Tolta una parte della stagione repubblicana, diciamo quella di Mariano Rumor, il Veneto è divenuto politicamente insignificante, a seguito dell’opinione localmente accreditata che chi si dà al settore pubblico è uno svogliato, un parassita senza arte né parte, un poltrone. Lo sviluppo imprenditoriale impetuoso ha assorbito le migliori energie e i più brillanti talenti veneti dal ’60 in avanti e con immotivato stupore ci si è ritrovati totalmente non rappresentati nella pubblica amministrazione dai livelli massimi a quelli operativi e poi nella politica che conta. La Liga Veneta era prosperata sulla frustrazione di una ricchezza che si andava diffondendo scollegata dall’autorevolezza assente invece sullo scacchiere nazionale; è nata lì l’idea di una diversità che andava sbandierata per creare fratture anziché fruttifere interconnessioni, la condizione di un arroccamento soli-contro-tutti da città murata a dispetto della solidarietà espressa da un volontariato diffuso e nonostante l’internazionalismo portato dalle aziende locali lanciate alla conquista del mondo.

Per non tornare indietro, Zaia, senza lamentarsi delle risorse disponibili, le usi al meglio, anche perché tanto poche non sono come si evince dal suo report contabile pre-elettorale; invece di annunciare strappi, collabori con il Governo per il riconoscimento delle giuste istanze – lui stesso è stato ministro della Repubblica pur preferendo tornare anzitempo nel suo reame; piuttosto che reclamare la concessione di un’autonomia che riconosca le peculiarità venete, le valorizzi queste specificità e eccellenze come va di moda dire abusandone.

La sindrome dell’oppressore da cui emanciparsi è una cosa da servi, i popoli evoluti dovrebbero coltivare l’ambizione di acquisire una primazia basata sulla cultura e l’intelletto.

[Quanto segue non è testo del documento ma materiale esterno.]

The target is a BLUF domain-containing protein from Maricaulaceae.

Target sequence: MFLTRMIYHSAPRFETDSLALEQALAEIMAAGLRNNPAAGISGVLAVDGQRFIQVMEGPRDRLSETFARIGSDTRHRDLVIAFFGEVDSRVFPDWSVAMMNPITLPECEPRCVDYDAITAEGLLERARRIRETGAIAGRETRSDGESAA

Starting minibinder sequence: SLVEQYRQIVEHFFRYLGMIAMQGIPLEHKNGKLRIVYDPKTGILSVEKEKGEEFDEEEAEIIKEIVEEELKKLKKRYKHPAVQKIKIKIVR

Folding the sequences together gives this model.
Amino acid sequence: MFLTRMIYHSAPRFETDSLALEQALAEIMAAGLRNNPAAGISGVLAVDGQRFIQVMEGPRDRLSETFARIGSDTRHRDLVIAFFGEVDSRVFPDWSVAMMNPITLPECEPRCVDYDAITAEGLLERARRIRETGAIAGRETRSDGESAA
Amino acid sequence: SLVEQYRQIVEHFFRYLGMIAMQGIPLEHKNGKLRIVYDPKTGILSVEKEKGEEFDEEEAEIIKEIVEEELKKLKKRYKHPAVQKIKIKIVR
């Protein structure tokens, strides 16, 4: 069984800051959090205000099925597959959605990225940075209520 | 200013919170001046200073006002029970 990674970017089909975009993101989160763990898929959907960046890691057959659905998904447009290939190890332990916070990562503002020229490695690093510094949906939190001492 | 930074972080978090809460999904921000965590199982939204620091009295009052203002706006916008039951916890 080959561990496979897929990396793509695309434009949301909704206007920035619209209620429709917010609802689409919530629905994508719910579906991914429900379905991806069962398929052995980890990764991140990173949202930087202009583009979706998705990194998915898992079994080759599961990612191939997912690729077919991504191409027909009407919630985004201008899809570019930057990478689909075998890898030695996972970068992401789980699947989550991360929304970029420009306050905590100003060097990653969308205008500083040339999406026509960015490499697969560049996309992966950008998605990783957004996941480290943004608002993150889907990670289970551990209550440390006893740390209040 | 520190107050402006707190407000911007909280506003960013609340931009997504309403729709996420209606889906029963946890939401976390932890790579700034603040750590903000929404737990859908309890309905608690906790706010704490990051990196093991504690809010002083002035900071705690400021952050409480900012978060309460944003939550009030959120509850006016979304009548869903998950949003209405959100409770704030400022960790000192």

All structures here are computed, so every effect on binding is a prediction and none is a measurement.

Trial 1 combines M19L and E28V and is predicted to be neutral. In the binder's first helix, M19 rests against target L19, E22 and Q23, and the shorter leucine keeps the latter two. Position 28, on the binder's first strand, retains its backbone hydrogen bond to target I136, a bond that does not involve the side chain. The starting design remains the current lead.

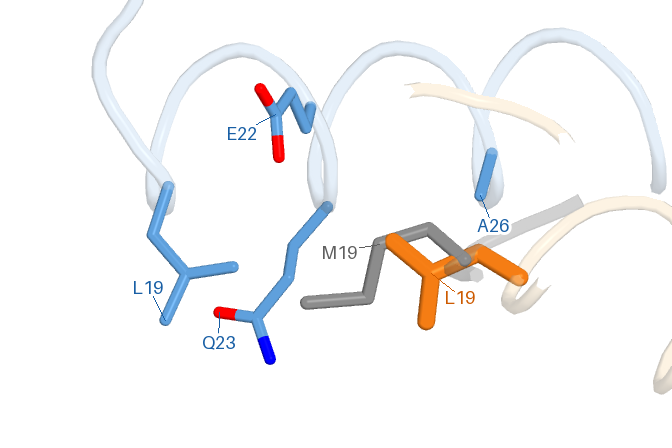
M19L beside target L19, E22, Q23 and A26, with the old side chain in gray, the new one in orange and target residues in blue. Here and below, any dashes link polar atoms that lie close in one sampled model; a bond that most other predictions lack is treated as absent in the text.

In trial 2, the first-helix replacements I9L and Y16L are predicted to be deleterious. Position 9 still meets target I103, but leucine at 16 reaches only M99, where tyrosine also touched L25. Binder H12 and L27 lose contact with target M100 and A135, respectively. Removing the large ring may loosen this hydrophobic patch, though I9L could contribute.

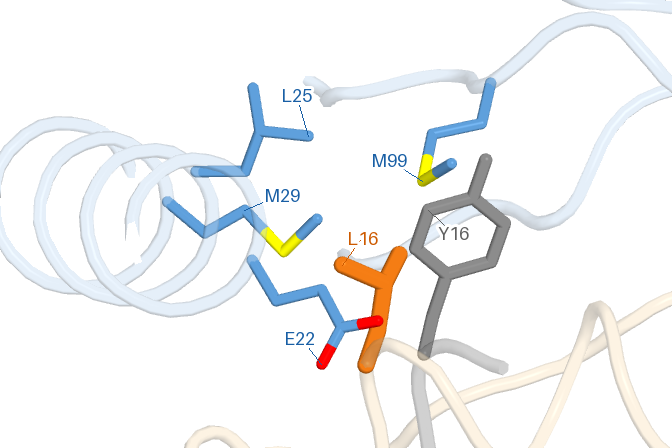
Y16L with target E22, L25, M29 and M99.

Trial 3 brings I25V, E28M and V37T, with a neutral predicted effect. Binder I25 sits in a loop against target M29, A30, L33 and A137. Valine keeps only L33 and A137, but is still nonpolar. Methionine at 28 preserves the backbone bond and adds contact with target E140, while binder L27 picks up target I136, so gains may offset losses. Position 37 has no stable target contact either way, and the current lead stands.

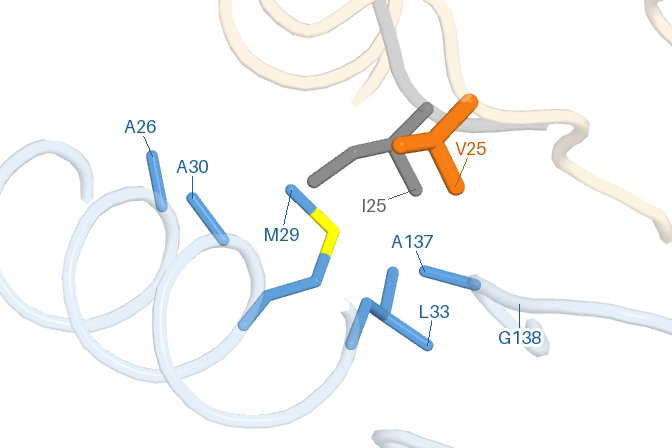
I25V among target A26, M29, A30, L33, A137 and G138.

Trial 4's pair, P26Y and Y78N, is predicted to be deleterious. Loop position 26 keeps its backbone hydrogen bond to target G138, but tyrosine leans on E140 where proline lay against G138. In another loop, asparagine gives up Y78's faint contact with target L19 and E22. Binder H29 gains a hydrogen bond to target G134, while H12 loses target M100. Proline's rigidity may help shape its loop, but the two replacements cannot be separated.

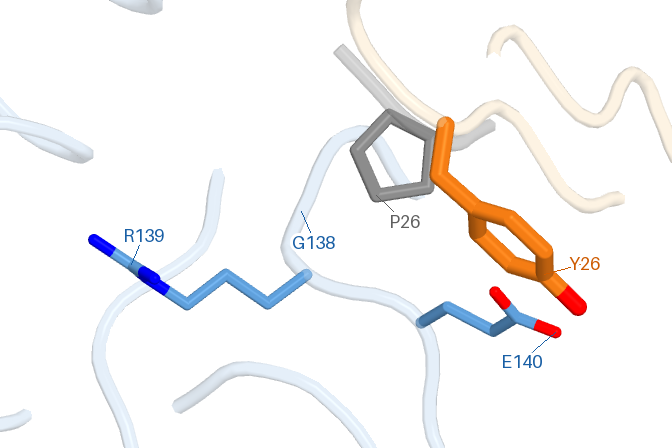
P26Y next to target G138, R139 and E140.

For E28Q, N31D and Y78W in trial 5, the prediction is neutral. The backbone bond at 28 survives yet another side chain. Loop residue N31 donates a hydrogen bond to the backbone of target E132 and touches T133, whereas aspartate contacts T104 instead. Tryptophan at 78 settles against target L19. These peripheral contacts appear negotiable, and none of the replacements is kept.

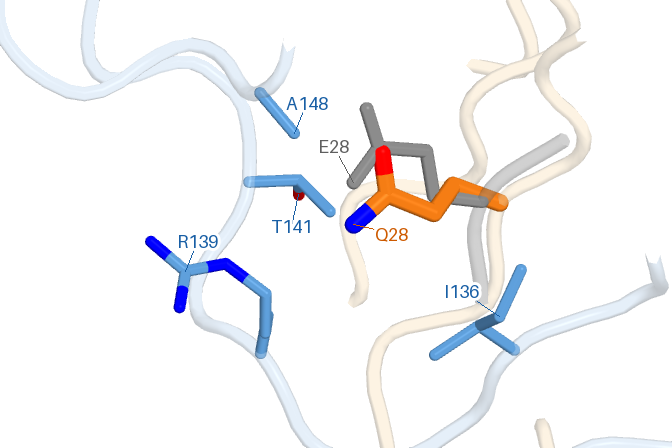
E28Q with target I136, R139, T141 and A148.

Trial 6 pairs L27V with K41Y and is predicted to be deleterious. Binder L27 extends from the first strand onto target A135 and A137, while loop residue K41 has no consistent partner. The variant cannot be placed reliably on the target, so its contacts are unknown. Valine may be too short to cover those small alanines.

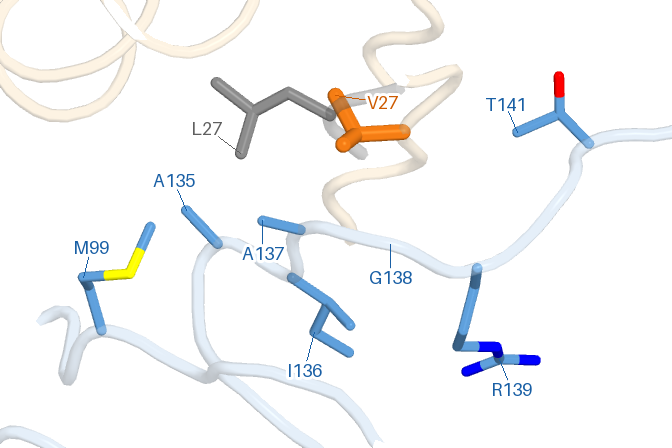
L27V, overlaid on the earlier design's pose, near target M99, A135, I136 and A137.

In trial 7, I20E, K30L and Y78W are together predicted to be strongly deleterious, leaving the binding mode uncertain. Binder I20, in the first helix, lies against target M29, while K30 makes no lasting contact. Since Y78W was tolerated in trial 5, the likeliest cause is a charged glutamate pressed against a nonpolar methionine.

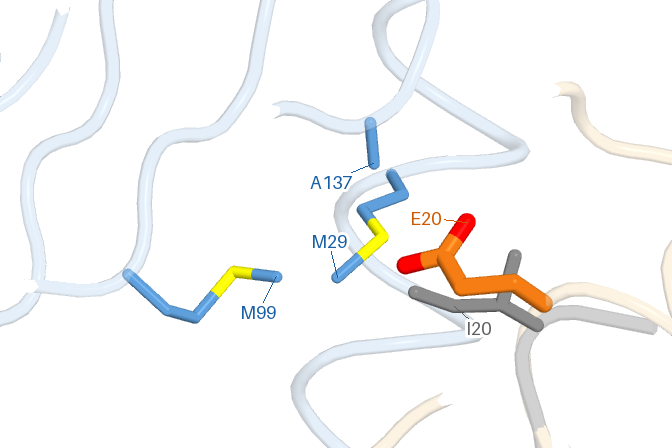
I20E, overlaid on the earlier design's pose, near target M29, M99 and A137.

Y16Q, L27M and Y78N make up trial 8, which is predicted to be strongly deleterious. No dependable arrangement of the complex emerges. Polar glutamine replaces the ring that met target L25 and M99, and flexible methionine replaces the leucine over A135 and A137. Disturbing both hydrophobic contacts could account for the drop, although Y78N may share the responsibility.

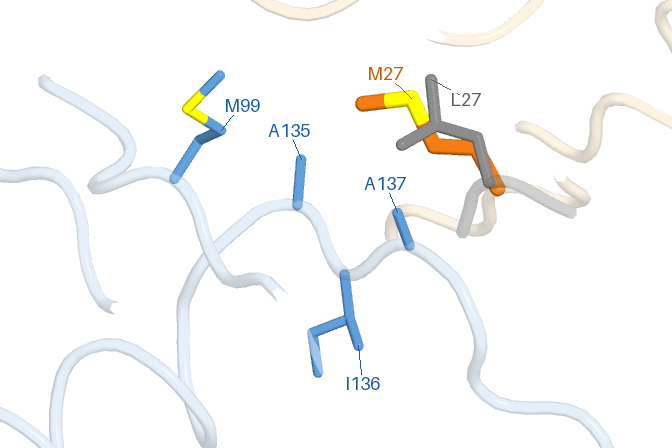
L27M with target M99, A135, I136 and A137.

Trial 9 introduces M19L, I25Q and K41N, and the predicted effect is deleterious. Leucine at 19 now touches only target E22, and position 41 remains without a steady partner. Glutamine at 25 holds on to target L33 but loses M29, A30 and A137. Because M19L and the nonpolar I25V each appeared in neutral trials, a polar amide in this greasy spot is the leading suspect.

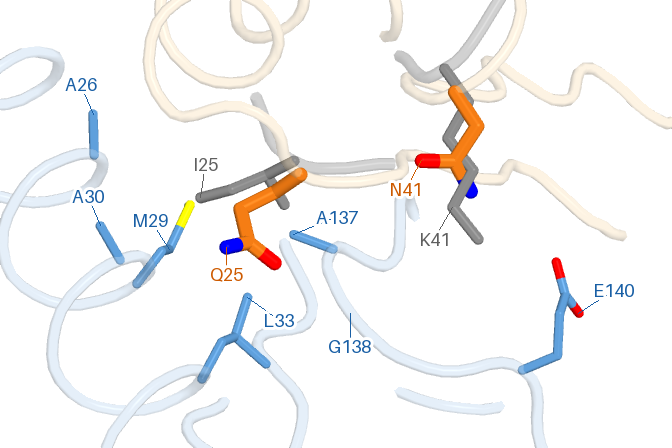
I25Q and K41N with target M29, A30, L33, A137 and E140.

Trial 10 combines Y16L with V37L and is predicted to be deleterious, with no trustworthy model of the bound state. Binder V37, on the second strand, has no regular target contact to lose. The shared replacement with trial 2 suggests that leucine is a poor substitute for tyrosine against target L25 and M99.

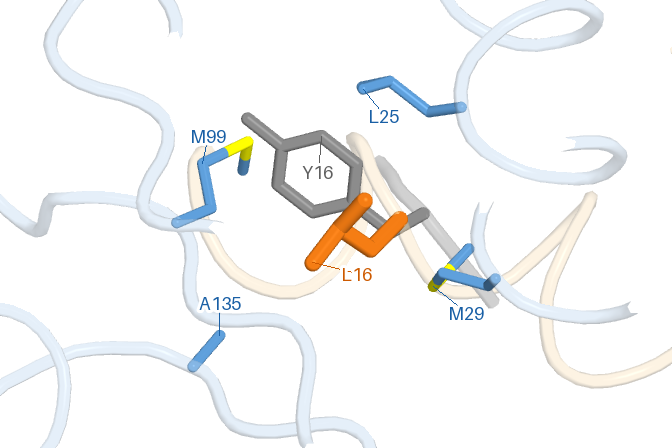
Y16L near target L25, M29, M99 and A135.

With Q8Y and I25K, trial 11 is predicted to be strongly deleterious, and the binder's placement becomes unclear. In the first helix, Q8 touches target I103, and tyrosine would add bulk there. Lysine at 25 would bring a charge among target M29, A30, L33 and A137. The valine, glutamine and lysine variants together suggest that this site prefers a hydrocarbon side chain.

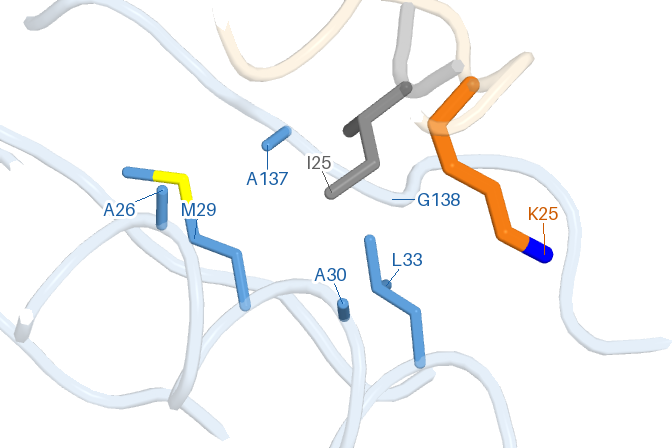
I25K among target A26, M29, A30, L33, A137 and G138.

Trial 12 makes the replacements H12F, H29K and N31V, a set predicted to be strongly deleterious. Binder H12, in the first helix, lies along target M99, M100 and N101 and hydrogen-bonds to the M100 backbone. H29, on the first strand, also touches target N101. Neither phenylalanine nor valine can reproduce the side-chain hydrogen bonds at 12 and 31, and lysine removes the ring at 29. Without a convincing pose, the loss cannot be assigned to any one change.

Zaia alle ultime elezioni ha confermato il suo strapotere personale ma se vuole che sia la Regione a spiccare, e non ancora e soltanto per i schei, lavori sulla cultura, formi menti, sforni artisti, sostenga iniziative che non rimandano a un Veneto folcloristico infarcito unicamente di mediocri recite vernacolari, sfilate alpine, fanfare pacchiane, mostre di formaggi, rievocazioni in costume con lance di cartone e corazze di stagnola, eviti insomma tutto ciò che ci riporta alla servetta anni ’50 anziché ai possibili Goldoni e Palladio del 2020.